Hindenburg's Hindenburg: When Short Sellers Crash the Billionaire Party
- Event-Driven.blog

- Nov 21, 2024
- 2 min read

So, back in January 2023, this group called Hindenburg Research - they're like the financial world's whistleblowers - dropped a huge report about Adani Group, one of India's biggest conglomerates. They claimed that Adani's executives were manipulating the company's stock price. Now, Adani and its founder Gautam Adani strongly denied this, but the damage was done. The report wiped out a whopping $140 billion from Adani's market value! That's no small change.
Here's where it gets really interesting. A hedge fund in New York, over 8,000 miles away from Adani's HQ, saw this coming. Kingdon Capital Management had actually received a draft of Hindenburg's report back in November 2022. They had this agreement with Hindenburg from a year earlier. Smart move, right?
Kingdon set up a special fund in Mauritius and started betting against Adani two weeks before the report went public. They ended up making a $22 million profit from this trade. And get this - Hindenburg got a 25% cut of those profits. That's the kind of deal these activist short sellers often have with hedge funds.
Now, this whole situation has put a spotlight on how activist short sellers work. Unlike traditional short sellers who just look for overvalued companies, these guys are actively seeking out evidence of wrongdoing. They're not just waiting for the market to correct itself - they're blasting out their findings through interviews, social media, you name it.
Some people love them, thinking they're keeping the market honest. Others? Not so much. People say the critics are making their own warnings come true by freaking everyone out about how the company runs things.
The regulators are starting to pay attention, too.

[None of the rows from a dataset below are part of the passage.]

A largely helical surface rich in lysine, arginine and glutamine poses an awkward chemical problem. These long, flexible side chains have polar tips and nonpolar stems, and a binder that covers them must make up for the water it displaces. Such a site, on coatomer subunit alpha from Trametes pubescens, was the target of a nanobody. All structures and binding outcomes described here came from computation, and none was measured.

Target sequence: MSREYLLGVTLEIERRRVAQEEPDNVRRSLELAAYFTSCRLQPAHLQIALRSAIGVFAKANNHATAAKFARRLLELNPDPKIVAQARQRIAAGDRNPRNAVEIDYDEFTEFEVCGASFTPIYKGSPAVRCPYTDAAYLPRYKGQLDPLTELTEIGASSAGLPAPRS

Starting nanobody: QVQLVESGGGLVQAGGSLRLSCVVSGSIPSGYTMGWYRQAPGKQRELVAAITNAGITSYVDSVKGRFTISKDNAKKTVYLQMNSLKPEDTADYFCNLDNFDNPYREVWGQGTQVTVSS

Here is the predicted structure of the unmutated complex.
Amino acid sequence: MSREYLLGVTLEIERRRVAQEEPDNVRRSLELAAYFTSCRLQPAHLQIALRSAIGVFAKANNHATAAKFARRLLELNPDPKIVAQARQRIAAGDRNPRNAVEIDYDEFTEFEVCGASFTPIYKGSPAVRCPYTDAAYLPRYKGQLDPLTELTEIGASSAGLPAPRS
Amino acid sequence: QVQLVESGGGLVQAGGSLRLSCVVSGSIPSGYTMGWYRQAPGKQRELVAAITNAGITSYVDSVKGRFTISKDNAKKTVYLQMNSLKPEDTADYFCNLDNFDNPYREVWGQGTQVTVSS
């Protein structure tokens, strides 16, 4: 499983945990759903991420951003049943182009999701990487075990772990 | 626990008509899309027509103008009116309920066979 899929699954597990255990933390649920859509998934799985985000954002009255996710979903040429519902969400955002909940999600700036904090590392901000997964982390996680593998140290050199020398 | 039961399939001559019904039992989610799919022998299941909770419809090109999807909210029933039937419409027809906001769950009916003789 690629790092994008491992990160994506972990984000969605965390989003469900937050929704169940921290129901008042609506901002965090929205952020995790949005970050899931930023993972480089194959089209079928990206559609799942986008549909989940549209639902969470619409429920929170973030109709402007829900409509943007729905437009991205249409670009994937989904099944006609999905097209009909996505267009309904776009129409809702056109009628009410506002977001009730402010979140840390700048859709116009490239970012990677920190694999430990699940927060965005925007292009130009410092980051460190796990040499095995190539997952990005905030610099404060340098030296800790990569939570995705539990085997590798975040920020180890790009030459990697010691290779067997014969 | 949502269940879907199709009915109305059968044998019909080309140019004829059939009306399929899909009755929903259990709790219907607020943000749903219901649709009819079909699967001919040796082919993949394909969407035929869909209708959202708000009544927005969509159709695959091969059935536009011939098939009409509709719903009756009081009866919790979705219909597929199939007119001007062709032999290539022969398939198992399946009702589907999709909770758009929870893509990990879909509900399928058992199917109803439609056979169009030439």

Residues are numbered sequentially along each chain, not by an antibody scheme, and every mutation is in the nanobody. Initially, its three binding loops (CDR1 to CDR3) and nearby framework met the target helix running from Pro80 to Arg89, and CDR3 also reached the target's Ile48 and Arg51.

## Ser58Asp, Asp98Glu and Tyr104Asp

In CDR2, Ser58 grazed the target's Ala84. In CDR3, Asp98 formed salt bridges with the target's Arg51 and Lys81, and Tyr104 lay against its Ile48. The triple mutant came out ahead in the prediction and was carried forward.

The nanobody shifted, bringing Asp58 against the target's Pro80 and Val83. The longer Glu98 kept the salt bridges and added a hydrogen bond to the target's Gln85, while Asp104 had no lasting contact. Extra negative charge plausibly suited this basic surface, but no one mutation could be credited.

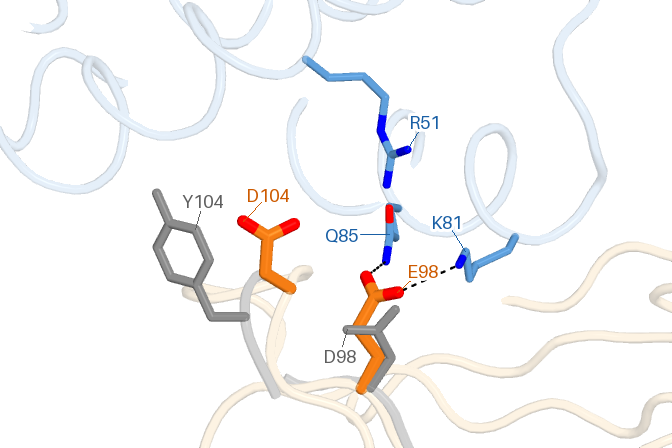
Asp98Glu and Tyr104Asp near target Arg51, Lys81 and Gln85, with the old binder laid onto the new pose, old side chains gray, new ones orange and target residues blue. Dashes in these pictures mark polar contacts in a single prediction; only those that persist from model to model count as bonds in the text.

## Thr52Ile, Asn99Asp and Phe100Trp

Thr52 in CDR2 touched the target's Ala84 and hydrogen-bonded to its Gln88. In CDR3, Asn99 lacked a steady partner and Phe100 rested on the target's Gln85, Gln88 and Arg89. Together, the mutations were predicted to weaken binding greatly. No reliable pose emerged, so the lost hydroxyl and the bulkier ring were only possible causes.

The U.S. Department of Justice and the Securities and Exchange Commission launched a big investigation into short selling in 2021. They're looking at these relationships between hedge funds and researchers.
Despite all this, many short sellers are standing their ground. They believe they're doing important work, catching frauds and keeping the market clean. It's not an easy job though - they face legal – and sometimes even physical threats.
It's a complex world, this activist short selling. On one hand, they might be uncovering real issues. On the other, their actions can have huge impacts on companies and markets.